На этот раз пошли в Сечь на всех галерах, включая баштарду. У кошевого атамана появилась идея осилить еще один поход, на этот раз на южное побережье Черного моря, к Трапезунду, который турки переименовали в Трабзон. Там нас не ждут, так что есть шанс, что примут галеры за турецкий военный флот и подпустят на опасное для себя расстояние. Из-за баштарды, которая из-за плохой поворотливости и неумелых рулевых несколько раз выскакивала на берег, шли дольше обычного. Неделя ушла на подсчет и раздел добычи.

Я отвез свою часть добычи на лодке домой. Там узнал, что Оксана родила второго сына. Решили назвать его Виктором. Это имя здесь пока не в ходу, но я надолго оставаться в этих краях не собираюсь.
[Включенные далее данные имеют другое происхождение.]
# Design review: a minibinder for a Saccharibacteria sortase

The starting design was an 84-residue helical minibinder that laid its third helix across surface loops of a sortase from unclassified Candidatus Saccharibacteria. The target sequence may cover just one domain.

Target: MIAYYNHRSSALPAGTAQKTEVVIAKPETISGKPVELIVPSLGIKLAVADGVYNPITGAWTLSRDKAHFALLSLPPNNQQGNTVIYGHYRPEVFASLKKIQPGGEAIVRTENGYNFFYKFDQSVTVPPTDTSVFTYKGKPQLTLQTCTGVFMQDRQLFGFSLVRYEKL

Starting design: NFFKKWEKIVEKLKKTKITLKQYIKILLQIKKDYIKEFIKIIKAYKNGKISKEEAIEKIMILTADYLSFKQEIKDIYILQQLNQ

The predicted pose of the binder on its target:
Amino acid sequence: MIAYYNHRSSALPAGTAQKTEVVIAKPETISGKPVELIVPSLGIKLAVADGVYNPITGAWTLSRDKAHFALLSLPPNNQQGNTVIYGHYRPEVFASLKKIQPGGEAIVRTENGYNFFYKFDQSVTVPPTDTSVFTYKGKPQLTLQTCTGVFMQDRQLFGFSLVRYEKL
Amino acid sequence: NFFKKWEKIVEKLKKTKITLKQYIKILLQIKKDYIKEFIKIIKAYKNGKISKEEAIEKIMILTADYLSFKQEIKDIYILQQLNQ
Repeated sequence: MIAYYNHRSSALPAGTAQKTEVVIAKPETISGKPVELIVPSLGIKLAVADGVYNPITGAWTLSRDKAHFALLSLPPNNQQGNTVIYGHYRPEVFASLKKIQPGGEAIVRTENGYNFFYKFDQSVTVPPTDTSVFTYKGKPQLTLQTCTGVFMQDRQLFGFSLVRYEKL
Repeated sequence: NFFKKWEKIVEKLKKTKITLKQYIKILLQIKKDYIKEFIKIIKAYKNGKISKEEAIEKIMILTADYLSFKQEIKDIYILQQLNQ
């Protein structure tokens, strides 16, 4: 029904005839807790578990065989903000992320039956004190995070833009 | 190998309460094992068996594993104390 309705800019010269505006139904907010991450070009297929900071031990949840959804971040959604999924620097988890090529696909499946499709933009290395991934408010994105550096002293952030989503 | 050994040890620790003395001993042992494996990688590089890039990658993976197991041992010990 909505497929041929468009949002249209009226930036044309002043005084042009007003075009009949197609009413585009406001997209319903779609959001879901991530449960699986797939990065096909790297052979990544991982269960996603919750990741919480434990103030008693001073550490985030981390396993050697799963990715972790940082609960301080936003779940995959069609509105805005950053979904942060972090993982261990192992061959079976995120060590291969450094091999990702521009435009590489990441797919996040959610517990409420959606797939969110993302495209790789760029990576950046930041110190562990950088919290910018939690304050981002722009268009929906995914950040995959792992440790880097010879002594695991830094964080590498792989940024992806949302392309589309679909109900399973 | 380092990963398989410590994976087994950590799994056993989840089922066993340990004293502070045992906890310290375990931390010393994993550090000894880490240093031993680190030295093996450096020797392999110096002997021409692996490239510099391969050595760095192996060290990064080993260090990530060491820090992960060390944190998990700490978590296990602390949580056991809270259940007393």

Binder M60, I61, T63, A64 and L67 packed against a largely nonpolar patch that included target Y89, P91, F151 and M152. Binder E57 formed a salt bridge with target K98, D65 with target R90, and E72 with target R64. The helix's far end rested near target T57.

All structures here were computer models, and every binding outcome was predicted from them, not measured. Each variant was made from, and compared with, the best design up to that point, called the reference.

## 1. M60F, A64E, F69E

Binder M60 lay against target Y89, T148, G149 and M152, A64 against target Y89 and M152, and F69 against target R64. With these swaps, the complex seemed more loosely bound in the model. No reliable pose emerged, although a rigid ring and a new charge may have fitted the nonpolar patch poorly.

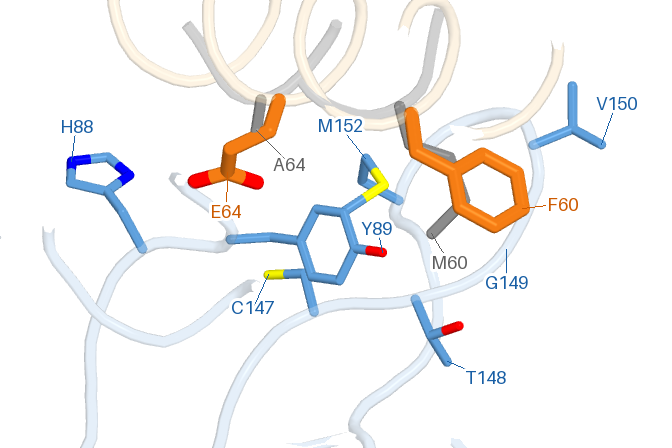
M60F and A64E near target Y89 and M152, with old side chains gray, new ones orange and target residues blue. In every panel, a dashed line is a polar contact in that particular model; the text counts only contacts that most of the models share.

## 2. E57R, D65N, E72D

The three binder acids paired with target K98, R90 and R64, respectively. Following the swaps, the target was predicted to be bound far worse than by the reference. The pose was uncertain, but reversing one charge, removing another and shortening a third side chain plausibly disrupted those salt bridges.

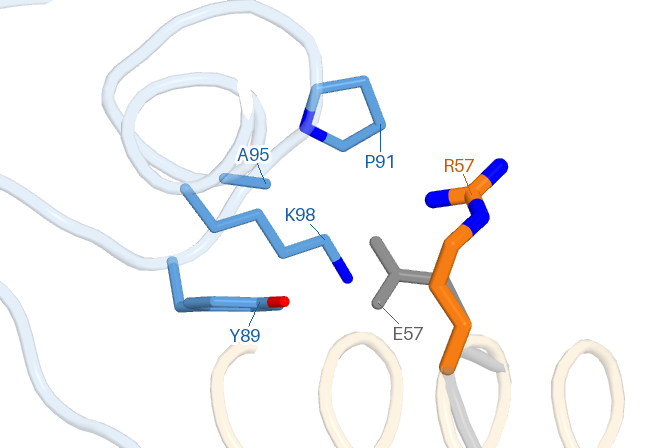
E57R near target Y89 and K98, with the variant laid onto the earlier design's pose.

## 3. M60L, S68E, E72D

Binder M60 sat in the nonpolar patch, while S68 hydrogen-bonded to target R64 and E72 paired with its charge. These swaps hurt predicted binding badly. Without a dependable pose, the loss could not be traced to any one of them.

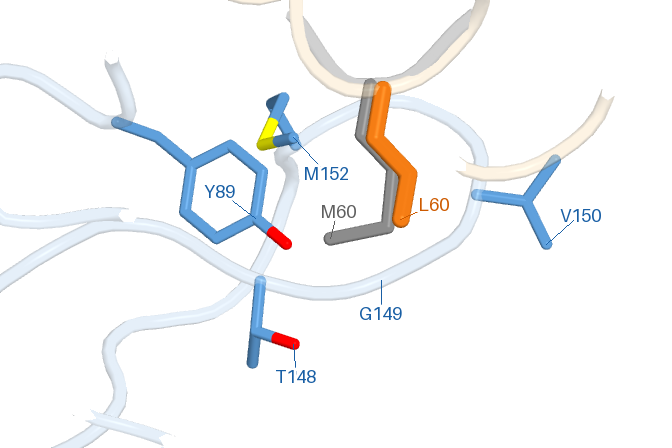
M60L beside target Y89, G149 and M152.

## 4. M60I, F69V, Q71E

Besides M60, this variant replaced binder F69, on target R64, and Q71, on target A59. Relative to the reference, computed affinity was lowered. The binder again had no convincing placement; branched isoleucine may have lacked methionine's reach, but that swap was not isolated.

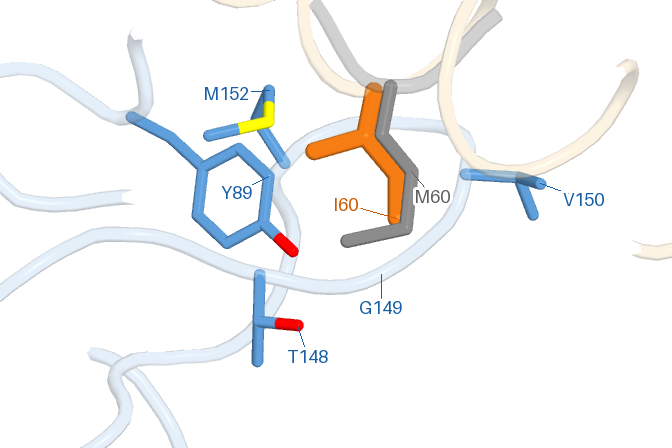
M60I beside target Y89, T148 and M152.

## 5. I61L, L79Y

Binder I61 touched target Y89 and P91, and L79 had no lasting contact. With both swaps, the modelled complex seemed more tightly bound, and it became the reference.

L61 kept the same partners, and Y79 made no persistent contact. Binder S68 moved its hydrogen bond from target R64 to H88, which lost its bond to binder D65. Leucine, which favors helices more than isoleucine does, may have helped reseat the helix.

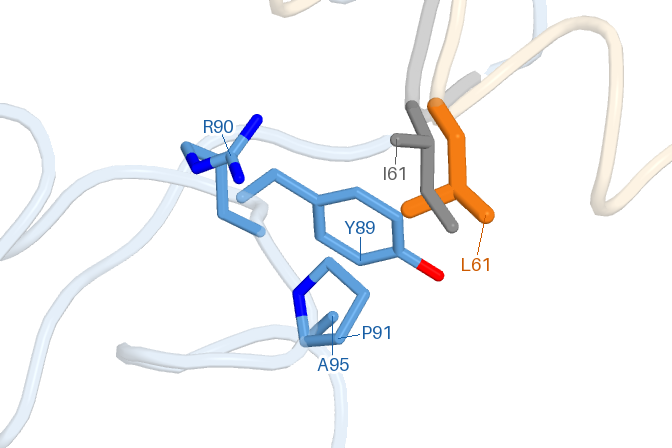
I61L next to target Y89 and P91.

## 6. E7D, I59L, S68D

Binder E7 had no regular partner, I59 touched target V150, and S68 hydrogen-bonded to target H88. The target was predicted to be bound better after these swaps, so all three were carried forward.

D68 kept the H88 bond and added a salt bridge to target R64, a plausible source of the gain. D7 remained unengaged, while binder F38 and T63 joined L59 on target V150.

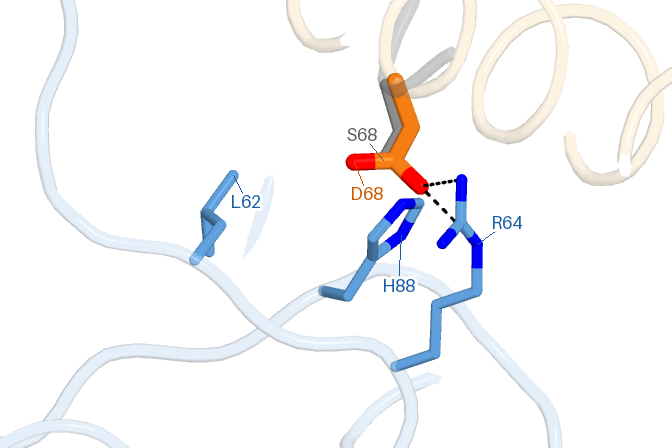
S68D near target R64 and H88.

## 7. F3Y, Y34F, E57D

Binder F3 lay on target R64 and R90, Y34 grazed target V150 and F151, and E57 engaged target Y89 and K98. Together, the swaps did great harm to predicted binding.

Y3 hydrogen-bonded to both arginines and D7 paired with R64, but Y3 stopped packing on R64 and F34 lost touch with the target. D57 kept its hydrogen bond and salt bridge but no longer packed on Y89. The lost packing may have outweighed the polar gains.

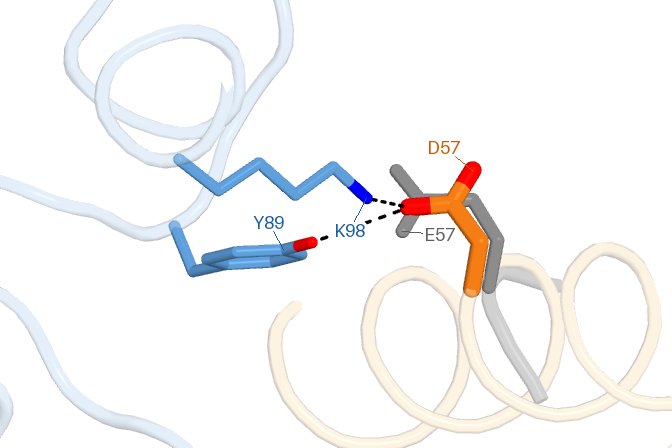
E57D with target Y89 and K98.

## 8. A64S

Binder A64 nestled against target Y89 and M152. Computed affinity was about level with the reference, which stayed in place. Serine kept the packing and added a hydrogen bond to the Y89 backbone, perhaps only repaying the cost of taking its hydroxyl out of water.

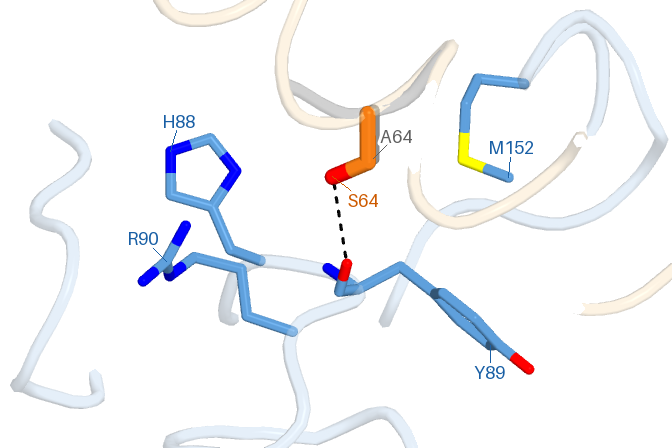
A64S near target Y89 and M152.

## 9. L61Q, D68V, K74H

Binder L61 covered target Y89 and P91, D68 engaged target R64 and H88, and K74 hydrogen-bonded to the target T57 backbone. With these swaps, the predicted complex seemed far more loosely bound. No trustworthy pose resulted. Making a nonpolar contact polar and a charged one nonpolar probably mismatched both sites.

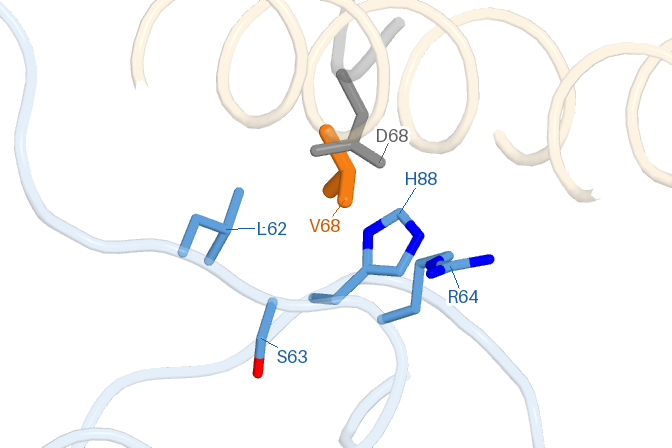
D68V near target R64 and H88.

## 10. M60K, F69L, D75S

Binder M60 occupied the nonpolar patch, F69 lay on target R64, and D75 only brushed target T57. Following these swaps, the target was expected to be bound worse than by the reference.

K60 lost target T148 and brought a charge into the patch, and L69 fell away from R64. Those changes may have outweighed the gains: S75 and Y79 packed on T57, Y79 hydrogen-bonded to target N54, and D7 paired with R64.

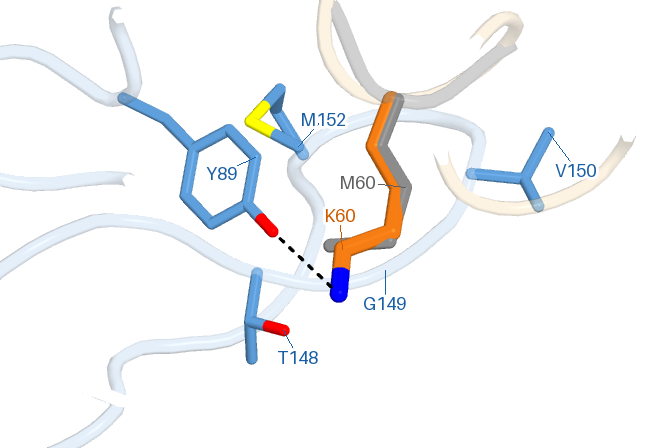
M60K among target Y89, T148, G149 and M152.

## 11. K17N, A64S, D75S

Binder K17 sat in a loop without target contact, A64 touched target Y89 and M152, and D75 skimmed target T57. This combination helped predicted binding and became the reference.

К моему возвращению в паланке осталось тысячи три казаков. Остальные решили, что судьбу лишний раз напрягать не стоит, хватит и той добычи, что взяли в Каффе. Такой богатой не помнят даже самые старые казаки. Поэтому многие разъехались по городам и селам, чтобы в праздности и веселье провести наступающую осень и зиму, а по весне вернуться на остров Базавлук. В поход отправились только самые жадные и те, кто не участвовал в предыдущем. Пошли на турецких галерах, тартане и всего десятке чаек. В Днепро-Бугском лимане турок не было. Когда уже взяли курс на мыс Тарханкут, с мачты тартаны заметили вдалеке на западе турецкие галеры. Возвращаться не стали. Если их больше, не справимся, а если меньше, убегут в Днестровский лиман, под защиту пушек Аккерманна.

Глава 29

Я бывал в Трабзоне в двадцать первом веке. Это был один из любимых портов ростовских «жабодавов». Выйдя из Керченского пролива, поворачивали налево и вдоль восточного берега Черного моря, удаляясь от него не более, чем на двадцать миль, как разрешено судам «река-море» морским регистром, чапали до Трабзона. Ни тебе Босфора, ни тебе Дарданелов, где надо демонстрировать свое незнание английского языка, но заходишь в турецкий порт, где можно загнать сэкономленное топливо. Судовладельцы обещали стукачам половину суммы от проданной налево солярки, что не страшило и не помогало. Потенциальные стукачи знали, что деньги вряд ли получат, судовладельцы даже легальную зарплату зажимали по страшной силе, а потом на другом судне житья не будет. Стукач — неблагодарная профессия в России. Это вам не Китай, где в каждом воинском подразделении есть официальная должность «стукач», причем все знают, кто это.